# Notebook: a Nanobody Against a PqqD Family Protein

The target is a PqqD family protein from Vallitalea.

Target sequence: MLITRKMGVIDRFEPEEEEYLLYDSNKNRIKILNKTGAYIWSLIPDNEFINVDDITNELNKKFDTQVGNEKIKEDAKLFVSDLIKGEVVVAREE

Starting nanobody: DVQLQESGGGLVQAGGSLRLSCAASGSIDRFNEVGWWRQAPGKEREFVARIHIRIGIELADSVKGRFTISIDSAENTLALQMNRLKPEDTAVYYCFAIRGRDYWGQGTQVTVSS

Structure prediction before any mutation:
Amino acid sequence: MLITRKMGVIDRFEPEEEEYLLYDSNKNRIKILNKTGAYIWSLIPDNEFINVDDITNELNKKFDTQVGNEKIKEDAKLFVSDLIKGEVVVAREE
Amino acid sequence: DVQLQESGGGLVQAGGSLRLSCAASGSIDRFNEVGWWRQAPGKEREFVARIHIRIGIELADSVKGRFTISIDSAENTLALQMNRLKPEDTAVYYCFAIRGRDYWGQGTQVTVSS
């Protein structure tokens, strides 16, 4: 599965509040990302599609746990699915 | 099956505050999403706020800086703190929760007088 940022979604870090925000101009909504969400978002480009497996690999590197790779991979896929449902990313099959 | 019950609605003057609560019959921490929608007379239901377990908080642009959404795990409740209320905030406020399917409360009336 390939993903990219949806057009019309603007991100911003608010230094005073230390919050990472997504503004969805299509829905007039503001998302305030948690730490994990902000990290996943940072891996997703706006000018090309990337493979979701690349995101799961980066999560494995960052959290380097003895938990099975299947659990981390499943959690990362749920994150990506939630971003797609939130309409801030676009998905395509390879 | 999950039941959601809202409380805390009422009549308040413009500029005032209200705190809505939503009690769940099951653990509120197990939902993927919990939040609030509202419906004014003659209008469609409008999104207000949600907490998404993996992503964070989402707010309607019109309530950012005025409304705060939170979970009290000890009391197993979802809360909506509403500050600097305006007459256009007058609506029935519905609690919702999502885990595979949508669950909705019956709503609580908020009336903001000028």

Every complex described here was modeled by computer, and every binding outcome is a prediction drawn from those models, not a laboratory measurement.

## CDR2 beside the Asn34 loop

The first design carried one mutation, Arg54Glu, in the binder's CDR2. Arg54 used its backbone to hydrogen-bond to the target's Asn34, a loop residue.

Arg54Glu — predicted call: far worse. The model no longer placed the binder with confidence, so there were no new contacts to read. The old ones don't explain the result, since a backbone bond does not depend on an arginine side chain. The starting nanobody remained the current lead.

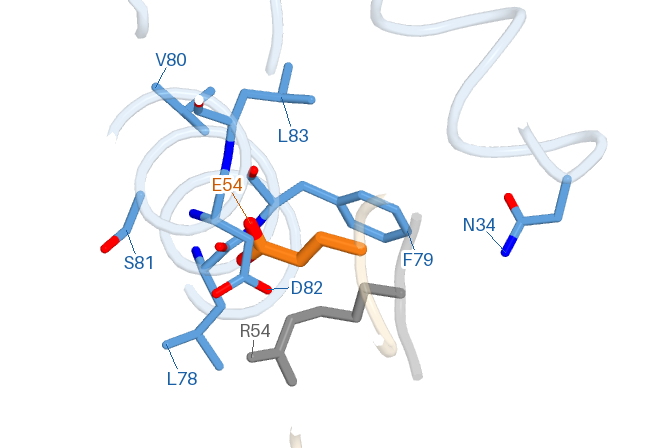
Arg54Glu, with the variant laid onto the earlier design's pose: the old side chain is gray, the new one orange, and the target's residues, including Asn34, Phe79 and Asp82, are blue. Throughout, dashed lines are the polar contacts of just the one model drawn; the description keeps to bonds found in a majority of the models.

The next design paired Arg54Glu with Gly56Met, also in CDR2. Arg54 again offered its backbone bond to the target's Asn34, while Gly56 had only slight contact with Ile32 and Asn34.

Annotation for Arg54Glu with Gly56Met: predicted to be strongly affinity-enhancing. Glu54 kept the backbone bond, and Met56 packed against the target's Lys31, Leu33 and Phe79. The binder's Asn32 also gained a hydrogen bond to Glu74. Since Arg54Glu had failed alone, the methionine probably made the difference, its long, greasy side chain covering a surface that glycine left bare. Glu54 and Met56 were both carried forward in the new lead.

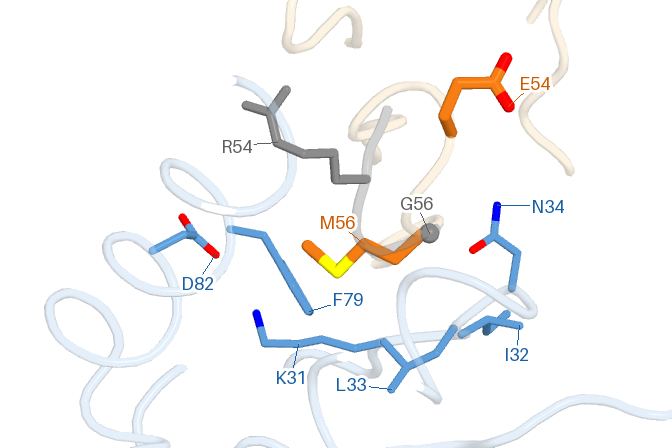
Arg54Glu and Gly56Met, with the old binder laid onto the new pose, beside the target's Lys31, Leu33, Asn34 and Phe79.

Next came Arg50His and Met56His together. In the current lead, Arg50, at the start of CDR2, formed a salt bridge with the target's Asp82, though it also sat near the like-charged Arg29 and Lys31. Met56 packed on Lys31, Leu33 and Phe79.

• [BRIEF]: Report every line of the preceding listing where the string "laid" occurs.

• [ANSWER SECTION]:
Arg54Glu, with the variant laid onto the earlier design's pose: the old side chain is gray, the new one orange, and the target's residues, including Asn34, Phe79 and Asp82, are blue. Throughout, dashed lines are the polar contacts of just the one model drawn; the description keeps to bonds found in a majority of the models.
Arg54Glu and Gly56Met, with the old binder laid onto the new pose, beside the target's Lys31, Leu33, Asn34 and Phe79.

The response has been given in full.